** Provided information follows **

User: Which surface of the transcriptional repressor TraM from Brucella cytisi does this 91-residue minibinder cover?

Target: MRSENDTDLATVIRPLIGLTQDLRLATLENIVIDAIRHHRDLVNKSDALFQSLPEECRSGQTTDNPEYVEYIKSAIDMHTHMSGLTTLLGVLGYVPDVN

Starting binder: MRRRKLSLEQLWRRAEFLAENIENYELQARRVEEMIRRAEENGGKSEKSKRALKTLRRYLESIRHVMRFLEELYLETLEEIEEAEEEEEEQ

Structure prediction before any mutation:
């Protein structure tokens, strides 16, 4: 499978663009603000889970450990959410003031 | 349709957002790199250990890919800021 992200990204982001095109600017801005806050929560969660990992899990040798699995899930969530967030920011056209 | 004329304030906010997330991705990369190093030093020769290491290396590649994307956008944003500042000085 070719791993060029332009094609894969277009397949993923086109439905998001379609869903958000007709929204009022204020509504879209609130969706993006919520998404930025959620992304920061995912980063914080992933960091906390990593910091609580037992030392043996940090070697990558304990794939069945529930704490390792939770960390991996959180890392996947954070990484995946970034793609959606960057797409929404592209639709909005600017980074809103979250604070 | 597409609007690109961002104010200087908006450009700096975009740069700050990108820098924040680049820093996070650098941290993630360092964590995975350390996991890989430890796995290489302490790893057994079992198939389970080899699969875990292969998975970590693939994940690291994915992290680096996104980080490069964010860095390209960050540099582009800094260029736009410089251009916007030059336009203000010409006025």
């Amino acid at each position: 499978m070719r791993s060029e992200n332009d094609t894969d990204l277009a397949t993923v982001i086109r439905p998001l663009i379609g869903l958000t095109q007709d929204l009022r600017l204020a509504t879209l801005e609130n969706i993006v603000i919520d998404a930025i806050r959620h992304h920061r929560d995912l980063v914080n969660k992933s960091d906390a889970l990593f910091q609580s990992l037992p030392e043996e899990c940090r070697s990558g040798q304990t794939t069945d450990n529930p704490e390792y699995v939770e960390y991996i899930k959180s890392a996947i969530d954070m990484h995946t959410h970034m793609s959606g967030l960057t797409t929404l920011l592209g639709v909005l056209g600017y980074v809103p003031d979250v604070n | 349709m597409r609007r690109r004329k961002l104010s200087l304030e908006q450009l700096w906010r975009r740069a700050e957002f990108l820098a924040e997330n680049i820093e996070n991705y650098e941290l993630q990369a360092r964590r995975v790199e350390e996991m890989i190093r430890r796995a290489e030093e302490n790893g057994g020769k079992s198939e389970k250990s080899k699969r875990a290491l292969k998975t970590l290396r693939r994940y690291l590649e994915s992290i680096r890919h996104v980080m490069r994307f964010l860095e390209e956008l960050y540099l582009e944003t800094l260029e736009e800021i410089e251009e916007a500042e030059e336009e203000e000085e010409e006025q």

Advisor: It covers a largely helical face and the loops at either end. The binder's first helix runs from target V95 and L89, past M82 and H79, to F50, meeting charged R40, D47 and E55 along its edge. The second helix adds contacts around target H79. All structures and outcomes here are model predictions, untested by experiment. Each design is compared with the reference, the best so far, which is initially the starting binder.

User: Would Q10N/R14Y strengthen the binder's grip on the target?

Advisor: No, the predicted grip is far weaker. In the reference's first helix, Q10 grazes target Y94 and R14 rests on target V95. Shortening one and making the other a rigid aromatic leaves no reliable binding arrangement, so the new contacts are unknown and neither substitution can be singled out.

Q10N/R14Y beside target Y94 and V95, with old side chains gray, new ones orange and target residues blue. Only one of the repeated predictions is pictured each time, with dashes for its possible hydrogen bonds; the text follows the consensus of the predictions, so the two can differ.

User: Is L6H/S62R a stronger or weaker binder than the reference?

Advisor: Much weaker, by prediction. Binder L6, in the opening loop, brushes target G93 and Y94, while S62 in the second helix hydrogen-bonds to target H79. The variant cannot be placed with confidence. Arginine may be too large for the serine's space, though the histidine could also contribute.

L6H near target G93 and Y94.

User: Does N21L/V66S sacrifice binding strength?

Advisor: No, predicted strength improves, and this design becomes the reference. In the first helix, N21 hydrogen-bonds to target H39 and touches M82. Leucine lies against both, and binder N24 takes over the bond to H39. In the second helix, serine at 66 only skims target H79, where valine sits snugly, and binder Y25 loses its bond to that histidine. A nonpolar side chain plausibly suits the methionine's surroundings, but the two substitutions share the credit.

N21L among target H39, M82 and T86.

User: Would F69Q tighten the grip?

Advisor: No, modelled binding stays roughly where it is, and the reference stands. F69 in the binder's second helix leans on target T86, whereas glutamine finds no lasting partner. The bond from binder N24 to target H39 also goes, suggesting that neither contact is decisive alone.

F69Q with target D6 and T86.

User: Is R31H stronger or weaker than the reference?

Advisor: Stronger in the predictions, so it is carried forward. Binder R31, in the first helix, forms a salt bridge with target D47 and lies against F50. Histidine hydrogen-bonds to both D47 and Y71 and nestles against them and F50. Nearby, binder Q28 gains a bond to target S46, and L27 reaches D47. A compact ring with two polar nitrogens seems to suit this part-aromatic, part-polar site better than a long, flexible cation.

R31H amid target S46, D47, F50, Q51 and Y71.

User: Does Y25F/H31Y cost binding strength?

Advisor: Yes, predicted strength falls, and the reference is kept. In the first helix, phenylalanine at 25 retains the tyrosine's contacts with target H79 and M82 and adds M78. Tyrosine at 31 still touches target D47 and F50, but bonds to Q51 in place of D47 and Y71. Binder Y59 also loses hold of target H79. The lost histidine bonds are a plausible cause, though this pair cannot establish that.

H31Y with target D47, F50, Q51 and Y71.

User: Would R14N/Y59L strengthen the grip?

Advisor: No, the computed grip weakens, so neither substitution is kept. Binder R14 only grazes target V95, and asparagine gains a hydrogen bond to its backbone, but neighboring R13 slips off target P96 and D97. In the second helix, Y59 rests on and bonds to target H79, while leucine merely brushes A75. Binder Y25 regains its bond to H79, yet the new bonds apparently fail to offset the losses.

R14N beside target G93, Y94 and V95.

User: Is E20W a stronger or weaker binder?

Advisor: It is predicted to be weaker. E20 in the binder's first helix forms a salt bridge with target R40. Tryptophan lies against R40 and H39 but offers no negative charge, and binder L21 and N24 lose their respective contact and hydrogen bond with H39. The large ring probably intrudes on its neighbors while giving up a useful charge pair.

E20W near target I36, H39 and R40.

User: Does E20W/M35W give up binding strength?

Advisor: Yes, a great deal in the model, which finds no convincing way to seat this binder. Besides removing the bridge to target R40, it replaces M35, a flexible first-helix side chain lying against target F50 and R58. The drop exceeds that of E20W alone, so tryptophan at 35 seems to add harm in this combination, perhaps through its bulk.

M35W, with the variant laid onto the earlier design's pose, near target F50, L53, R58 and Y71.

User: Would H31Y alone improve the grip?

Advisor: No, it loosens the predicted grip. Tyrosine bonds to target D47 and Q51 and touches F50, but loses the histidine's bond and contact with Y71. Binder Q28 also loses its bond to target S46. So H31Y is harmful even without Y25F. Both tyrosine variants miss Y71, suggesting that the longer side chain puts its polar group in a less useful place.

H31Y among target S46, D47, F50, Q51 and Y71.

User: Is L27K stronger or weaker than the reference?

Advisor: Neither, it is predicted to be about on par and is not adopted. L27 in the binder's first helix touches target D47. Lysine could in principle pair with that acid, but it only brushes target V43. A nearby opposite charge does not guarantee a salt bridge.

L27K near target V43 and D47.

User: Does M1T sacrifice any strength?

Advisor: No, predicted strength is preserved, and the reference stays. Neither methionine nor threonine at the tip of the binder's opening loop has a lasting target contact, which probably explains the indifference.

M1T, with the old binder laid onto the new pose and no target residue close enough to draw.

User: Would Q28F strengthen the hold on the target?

** End of Provided information **

__Work to complete__. Identify the lines of the data that contain the word "flexible". Copy each of them.

__Exercise response__.
Advisor: Stronger in the predictions, so it is carried forward. Binder R31, in the first helix, forms a salt bridge with target D47 and lies against F50. Histidine hydrogen-bonds to both D47 and Y71 and nestles against them and F50. Nearby, binder Q28 gains a bond to target S46, and L27 reaches D47. A compact ring with two polar nitrogens seems to suit this part-aromatic, part-polar site better than a long, flexible cation.
Advisor: Yes, a great deal in the model, which finds no convincing way to seat this binder. Besides removing the bridge to target R40, it replaces M35, a flexible first-helix side chain lying against target F50 and R58. The drop exceeds that of E20W alone, so tryptophan at 35 seems to add harm in this combination, perhaps through its bulk.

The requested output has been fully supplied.